:: THE TASK ::
Your output is one number, the count of lines in the listing below that hold the word "SKAWLKNLSEKELRKVYKLAAKFAKYIMNGGEDEFDFDDDEEETEQMRKLKSGAAFIFHLLYL".

:: RECORDS FOR THIS EXERCISE ::
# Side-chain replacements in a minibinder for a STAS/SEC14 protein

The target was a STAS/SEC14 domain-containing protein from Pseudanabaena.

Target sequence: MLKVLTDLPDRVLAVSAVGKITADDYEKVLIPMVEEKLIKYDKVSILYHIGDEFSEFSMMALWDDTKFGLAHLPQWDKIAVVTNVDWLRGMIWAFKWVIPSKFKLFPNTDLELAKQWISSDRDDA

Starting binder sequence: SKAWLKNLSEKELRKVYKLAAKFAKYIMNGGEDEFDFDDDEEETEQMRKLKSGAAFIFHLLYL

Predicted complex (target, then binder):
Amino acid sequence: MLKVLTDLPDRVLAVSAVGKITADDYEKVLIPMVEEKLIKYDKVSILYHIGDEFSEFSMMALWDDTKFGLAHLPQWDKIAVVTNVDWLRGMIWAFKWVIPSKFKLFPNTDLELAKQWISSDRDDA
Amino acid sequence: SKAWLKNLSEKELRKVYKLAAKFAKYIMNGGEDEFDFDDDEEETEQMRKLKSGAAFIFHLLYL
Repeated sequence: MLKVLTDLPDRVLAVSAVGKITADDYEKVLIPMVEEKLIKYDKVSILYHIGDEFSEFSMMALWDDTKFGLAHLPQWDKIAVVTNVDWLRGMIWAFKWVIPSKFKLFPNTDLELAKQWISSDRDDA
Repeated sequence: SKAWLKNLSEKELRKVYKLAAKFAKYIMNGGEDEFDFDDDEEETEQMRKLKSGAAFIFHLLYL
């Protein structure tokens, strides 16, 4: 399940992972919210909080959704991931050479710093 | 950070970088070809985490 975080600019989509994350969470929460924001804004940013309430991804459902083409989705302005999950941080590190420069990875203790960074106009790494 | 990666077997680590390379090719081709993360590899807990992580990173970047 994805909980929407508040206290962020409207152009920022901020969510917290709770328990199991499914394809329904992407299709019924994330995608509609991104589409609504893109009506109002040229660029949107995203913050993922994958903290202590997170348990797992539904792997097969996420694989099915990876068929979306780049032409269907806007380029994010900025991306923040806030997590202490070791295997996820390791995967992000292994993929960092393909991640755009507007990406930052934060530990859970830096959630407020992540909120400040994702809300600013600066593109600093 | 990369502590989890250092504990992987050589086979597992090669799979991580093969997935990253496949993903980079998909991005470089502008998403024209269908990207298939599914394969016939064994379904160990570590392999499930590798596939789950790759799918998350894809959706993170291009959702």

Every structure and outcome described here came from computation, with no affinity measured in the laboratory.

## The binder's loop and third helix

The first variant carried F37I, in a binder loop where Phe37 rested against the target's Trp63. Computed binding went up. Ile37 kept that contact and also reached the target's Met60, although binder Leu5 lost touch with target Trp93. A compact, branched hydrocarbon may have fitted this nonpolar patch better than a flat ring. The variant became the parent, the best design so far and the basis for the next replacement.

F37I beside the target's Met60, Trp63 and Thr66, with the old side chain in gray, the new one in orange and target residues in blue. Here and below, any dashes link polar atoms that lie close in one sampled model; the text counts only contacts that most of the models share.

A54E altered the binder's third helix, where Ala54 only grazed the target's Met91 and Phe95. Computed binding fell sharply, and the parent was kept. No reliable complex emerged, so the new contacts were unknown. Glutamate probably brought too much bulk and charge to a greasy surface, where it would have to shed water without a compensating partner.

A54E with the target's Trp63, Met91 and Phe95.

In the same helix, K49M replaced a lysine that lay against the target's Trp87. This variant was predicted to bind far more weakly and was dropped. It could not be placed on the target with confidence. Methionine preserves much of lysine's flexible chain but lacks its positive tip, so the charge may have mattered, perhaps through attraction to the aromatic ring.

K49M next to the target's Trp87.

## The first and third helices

:: SOLUTION TO THIS EXERCISE ::
3